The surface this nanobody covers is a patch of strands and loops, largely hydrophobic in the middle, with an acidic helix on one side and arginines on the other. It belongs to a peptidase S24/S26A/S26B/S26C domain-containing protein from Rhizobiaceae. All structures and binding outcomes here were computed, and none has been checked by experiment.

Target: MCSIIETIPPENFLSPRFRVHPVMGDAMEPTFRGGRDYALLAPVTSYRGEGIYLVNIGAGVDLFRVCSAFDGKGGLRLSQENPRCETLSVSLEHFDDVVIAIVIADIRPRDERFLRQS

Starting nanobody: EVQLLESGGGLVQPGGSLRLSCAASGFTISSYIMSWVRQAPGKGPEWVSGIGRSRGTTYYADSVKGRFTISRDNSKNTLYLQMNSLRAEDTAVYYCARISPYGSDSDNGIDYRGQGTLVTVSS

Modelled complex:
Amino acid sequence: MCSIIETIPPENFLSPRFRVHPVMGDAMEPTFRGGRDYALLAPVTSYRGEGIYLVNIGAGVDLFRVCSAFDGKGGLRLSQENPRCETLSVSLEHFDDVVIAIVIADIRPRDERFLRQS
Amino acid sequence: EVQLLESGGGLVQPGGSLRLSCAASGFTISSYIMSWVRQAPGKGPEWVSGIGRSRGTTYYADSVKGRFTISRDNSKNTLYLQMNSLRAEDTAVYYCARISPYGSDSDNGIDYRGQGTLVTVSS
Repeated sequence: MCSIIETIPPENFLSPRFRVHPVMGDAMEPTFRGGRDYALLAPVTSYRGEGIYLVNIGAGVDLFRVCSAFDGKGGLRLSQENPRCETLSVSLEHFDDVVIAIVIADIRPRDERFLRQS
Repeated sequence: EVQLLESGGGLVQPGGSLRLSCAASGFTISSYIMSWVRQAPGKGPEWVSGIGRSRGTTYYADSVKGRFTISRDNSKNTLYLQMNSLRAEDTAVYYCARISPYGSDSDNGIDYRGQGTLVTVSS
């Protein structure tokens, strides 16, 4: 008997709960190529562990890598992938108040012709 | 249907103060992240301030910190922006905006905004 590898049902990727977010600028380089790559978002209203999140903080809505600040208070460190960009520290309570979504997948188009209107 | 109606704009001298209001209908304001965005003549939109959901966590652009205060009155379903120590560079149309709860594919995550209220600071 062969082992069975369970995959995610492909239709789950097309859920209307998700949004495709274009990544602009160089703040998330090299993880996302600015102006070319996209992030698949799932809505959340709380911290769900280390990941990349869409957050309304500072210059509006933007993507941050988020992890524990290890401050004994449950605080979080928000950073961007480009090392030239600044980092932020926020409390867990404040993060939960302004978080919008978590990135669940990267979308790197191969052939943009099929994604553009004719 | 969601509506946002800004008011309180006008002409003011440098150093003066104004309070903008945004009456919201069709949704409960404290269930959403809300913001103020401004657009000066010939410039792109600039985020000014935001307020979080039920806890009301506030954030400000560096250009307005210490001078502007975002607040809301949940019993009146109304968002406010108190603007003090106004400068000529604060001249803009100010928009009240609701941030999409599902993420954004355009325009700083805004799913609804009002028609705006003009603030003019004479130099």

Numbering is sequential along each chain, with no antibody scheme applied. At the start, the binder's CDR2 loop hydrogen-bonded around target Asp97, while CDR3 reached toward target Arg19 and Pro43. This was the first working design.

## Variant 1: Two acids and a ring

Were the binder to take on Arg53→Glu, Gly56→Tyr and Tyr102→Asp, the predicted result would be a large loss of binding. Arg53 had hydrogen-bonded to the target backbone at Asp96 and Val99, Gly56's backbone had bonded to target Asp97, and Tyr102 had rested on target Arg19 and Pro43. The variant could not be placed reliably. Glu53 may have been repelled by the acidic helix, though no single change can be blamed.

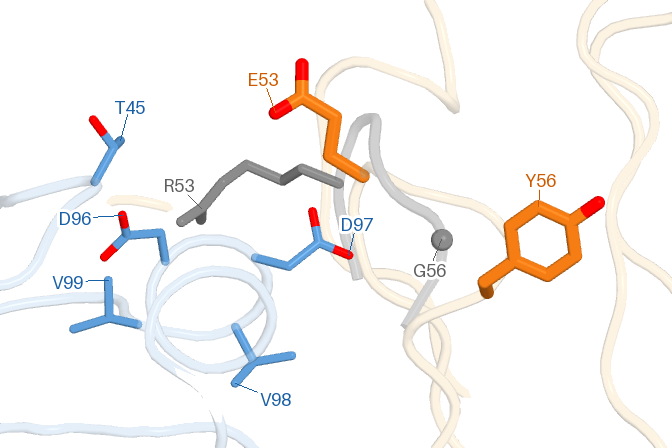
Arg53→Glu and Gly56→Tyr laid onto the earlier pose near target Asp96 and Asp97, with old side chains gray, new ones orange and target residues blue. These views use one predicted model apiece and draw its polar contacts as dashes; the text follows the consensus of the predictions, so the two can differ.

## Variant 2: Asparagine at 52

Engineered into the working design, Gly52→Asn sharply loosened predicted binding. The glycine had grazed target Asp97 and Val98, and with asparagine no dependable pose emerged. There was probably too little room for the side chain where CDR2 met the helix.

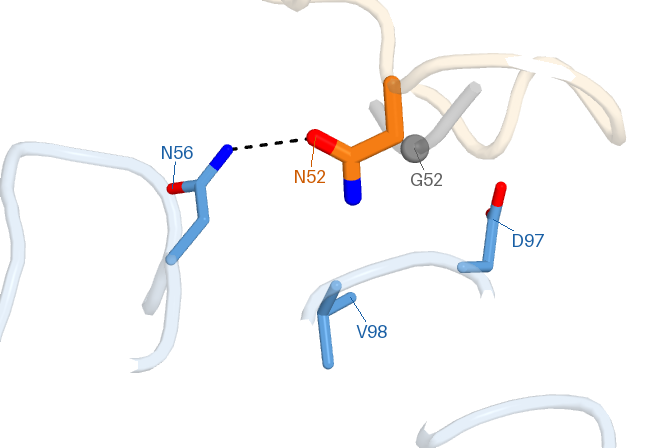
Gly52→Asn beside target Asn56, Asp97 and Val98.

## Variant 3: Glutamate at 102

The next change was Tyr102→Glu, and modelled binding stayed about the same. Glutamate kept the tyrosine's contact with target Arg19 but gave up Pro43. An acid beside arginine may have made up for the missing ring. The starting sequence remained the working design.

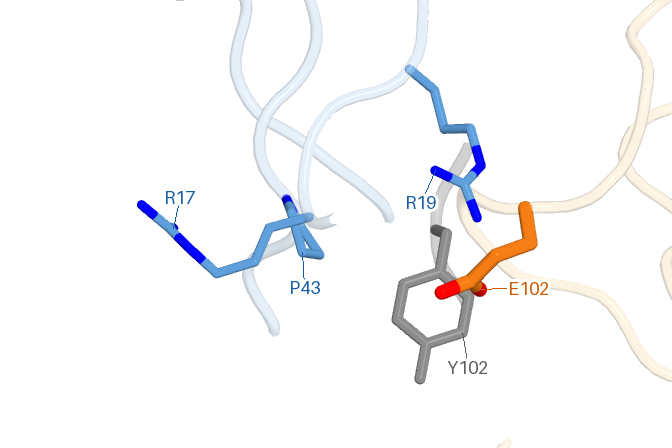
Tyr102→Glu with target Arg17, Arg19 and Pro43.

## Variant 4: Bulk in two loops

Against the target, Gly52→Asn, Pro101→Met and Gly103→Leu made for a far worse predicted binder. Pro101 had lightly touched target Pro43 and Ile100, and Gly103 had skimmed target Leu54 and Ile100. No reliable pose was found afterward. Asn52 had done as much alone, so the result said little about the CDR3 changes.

* What you need to do
How many lines of these entries contain the string "Glutamate"? Reply with the number alone.

* Output of the task
2